_What to produce_
What you give back must match the data below character for character.

(Items listed in a dataset)
————
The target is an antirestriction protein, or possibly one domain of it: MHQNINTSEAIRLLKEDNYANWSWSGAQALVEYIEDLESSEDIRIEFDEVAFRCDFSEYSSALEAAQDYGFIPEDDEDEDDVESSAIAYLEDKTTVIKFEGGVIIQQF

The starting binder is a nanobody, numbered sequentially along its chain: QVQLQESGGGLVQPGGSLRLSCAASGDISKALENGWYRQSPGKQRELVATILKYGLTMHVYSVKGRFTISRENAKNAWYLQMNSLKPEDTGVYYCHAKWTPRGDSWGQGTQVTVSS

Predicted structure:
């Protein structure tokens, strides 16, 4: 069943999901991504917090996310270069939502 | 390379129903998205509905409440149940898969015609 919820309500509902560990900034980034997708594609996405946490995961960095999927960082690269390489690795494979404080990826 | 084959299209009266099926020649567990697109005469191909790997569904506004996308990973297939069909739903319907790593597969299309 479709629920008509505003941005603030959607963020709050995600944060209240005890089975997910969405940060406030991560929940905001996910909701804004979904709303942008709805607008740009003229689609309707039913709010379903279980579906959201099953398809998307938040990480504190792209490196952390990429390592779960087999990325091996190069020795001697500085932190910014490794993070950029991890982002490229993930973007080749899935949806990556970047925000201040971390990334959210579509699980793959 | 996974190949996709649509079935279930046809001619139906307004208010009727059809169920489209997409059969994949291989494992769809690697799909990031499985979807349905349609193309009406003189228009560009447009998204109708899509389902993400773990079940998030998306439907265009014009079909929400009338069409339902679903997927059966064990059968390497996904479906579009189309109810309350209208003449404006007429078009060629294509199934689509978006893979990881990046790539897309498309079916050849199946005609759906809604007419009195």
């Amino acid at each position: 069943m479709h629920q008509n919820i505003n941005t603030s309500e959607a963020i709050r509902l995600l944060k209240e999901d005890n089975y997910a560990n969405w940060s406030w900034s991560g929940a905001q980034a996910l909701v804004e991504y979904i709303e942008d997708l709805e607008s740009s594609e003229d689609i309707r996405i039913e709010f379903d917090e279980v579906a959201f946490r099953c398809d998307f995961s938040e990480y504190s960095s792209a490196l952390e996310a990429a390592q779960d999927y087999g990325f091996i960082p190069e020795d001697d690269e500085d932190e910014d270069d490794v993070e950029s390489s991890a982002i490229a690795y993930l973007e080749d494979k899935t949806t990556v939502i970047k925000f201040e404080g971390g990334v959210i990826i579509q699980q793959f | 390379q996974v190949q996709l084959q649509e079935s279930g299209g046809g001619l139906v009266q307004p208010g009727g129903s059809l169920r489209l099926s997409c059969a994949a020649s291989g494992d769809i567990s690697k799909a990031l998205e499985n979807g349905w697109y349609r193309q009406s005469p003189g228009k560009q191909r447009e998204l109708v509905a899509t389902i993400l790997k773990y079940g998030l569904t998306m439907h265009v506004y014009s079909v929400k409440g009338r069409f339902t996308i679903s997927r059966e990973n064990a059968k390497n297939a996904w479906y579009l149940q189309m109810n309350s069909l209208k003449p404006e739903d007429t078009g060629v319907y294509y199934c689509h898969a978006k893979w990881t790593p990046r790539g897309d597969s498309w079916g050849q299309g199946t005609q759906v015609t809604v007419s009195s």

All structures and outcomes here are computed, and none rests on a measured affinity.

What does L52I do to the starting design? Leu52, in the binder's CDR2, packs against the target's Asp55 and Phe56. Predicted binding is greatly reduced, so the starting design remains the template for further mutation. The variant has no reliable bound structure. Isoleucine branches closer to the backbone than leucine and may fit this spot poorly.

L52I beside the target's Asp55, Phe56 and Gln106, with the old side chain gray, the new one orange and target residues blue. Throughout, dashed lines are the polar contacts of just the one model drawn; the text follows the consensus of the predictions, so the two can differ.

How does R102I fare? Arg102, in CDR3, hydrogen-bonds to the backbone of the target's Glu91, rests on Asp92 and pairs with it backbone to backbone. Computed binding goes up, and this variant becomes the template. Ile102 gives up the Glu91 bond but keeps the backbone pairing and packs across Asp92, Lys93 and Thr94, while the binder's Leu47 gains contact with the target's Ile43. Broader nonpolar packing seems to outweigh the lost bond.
————
_Result of the task_
The target is an antirestriction protein, or possibly one domain of it: MHQNINTSEAIRLLKEDNYANWSWSGAQALVEYIEDLESSEDIRIEFDEVAFRCDFSEYSSALEAAQDYGFIPEDDEDEDDVESSAIAYLEDKTTVIKFEGGVIIQQF

The starting binder is a nanobody, numbered sequentially along its chain: QVQLQESGGGLVQPGGSLRLSCAASGDISKALENGWYRQSPGKQRELVATILKYGLTMHVYSVKGRFTISRENAKNAWYLQMNSLKPEDTGVYYCHAKWTPRGDSWGQGTQVTVSS

Predicted structure:
């Protein structure tokens, strides 16, 4: 069943999901991504917090996310270069939502 | 390379129903998205509905409440149940898969015609 919820309500509902560990900034980034997708594609996405946490995961960095999927960082690269390489690795494979404080990826 | 084959299209009266099926020649567990697109005469191909790997569904506004996308990973297939069909739903319907790593597969299309 479709629920008509505003941005603030959607963020709050995600944060209240005890089975997910969405940060406030991560929940905001996910909701804004979904709303942008709805607008740009003229689609309707039913709010379903279980579906959201099953398809998307938040990480504190792209490196952390990429390592779960087999990325091996190069020795001697500085932190910014490794993070950029991890982002490229993930973007080749899935949806990556970047925000201040971390990334959210579509699980793959 | 996974190949996709649509079935279930046809001619139906307004208010009727059809169920489209997409059969994949291989494992769809690697799909990031499985979807349905349609193309009406003189228009560009447009998204109708899509389902993400773990079940998030998306439907265009014009079909929400009338069409339902679903997927059966064990059968390497996904479906579009189309109810309350209208003449404006007429078009060629294509199934689509978006893979990881990046790539897309498309079916050849199946005609759906809604007419009195």
């Amino acid at each position: 069943m479709h629920q008509n919820i505003n941005t603030s309500e959607a963020i709050r509902l995600l944060k209240e999901d005890n089975y997910a560990n969405w940060s406030w900034s991560g929940a905001q980034a996910l909701v804004e991504y979904i709303e942008d997708l709805e607008s740009s594609e003229d689609i309707r996405i039913e709010f379903d917090e279980v579906a959201f946490r099953c398809d998307f995961s938040e990480y504190s960095s792209a490196l952390e996310a990429a390592q779960d999927y087999g990325f091996i960082p190069e020795d001697d690269e500085d932190e910014d270069d490794v993070e950029s390489s991890a982002i490229a690795y993930l973007e080749d494979k899935t949806t990556v939502i970047k925000f201040e404080g971390g990334v959210i990826i579509q699980q793959f | 390379q996974v190949q996709l084959q649509e079935s279930g299209g046809g001619l139906v009266q307004p208010g009727g129903s059809l169920r489209l099926s997409c059969a994949a020649s291989g494992d769809i567990s690697k799909a990031l998205e499985n979807g349905w697109y349609r193309q009406s005469p003189g228009k560009q191909r447009e998204l109708v509905a899509t389902i993400l790997k773990y079940g998030l569904t998306m439907h265009v506004y014009s079909v929400k409440g009338r069409f339902t996308i679903s997927r059966e990973n064990a059968k390497n297939a996904w479906y579009l149940q189309m109810n309350s069909l209208k003449p404006e739903d007429t078009g060629v319907y294509y199934c689509h898969a978006k893979w990881t790593p990046r790539g897309d597969s498309w079916g050849q299309g199946t005609q759906v015609t809604v007419s009195s």

All structures and outcomes here are computed, and none rests on a measured affinity.

What does L52I do to the starting design? Leu52, in the binder's CDR2, packs against the target's Asp55 and Phe56. Predicted binding is greatly reduced, so the starting design remains the template for further mutation. The variant has no reliable bound structure. Isoleucine branches closer to the backbone than leucine and may fit this spot poorly.

L52I beside the target's Asp55, Phe56 and Gln106, with the old side chain gray, the new one orange and target residues blue. Throughout, dashed lines are the polar contacts of just the one model drawn; the text follows the consensus of the predictions, so the two can differ.

How does R102I fare? Arg102, in CDR3, hydrogen-bonds to the backbone of the target's Glu91, rests on Asp92 and pairs with it backbone to backbone. Computed binding goes up, and this variant becomes the template. Ile102 gives up the Glu91 bond but keeps the backbone pairing and packs across Asp92, Lys93 and Thr94, while the binder's Leu47 gains contact with the target's Ile43. Broader nonpolar packing seems to outweigh the lost bond.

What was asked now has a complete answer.